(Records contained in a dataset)
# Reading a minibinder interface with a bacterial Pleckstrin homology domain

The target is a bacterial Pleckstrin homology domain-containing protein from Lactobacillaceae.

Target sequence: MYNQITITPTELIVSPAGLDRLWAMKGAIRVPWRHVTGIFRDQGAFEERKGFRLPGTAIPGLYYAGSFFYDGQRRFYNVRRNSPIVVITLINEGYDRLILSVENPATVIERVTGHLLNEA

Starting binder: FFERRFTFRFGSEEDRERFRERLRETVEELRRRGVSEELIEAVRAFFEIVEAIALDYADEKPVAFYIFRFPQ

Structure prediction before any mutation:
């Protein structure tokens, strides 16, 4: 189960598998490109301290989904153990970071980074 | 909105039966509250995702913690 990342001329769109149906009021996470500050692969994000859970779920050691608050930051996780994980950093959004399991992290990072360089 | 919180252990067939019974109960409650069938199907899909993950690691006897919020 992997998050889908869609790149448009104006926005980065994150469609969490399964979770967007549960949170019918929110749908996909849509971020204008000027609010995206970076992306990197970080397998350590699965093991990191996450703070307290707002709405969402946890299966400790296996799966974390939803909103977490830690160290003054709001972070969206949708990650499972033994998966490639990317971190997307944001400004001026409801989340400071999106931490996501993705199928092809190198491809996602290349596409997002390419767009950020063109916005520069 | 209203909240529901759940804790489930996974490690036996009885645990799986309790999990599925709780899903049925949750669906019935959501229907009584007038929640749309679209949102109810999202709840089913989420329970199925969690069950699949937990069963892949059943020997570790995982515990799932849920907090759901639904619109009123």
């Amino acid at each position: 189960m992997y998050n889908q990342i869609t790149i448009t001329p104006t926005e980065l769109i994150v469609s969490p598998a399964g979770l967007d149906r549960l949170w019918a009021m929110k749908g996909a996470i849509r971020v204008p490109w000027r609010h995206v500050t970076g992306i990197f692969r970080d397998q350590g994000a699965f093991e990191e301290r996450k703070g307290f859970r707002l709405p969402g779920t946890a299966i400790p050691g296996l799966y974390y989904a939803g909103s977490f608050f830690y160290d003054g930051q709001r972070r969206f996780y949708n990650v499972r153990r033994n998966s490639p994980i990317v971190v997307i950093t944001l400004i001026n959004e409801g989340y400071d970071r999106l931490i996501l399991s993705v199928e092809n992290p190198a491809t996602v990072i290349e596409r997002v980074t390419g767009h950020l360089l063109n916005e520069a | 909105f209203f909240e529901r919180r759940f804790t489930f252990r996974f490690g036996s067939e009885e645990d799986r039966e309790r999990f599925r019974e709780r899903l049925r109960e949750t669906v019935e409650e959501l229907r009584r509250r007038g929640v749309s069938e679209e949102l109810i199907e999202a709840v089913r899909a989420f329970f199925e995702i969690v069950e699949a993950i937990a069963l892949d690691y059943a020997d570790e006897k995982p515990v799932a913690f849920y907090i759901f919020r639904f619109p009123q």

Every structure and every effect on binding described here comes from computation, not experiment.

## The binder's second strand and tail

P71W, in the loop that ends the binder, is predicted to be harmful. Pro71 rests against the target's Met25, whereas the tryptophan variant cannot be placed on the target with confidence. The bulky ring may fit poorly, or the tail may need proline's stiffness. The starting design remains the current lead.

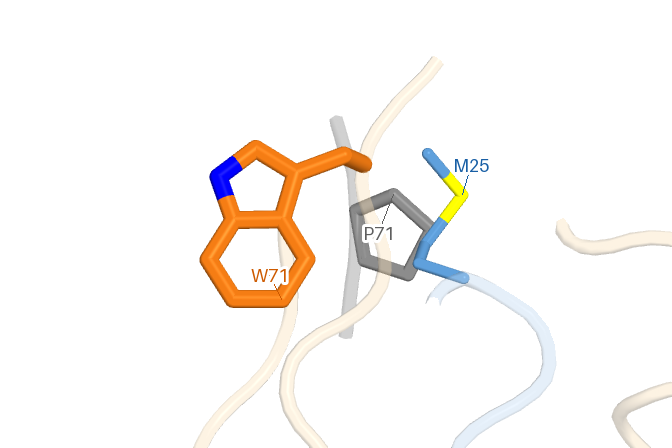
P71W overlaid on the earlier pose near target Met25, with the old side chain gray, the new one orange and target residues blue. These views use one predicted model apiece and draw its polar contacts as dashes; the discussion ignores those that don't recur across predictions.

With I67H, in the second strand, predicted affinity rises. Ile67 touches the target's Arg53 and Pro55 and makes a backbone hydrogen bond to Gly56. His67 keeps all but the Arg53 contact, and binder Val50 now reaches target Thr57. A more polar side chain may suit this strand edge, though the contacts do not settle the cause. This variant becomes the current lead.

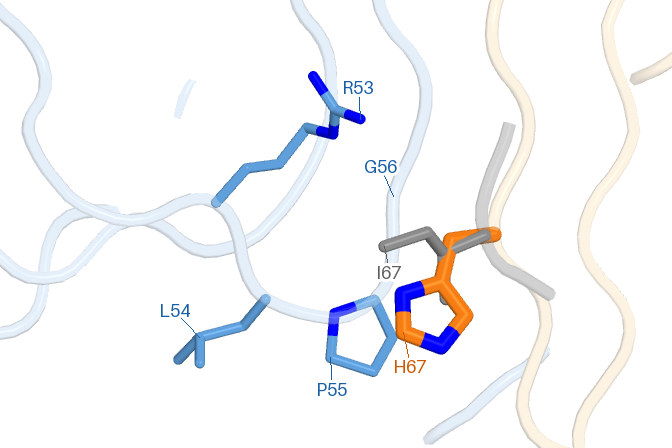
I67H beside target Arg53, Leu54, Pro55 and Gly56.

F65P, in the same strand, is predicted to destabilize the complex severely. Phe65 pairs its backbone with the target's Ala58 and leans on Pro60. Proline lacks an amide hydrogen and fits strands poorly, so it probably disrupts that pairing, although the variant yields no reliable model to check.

» Task description
When a line in the data holds the word "Pleckstrin", show that line.

» Response area
# Reading a minibinder interface with a bacterial Pleckstrin homology domain
The target is a bacterial Pleckstrin homology domain-containing protein from Lactobacillaceae.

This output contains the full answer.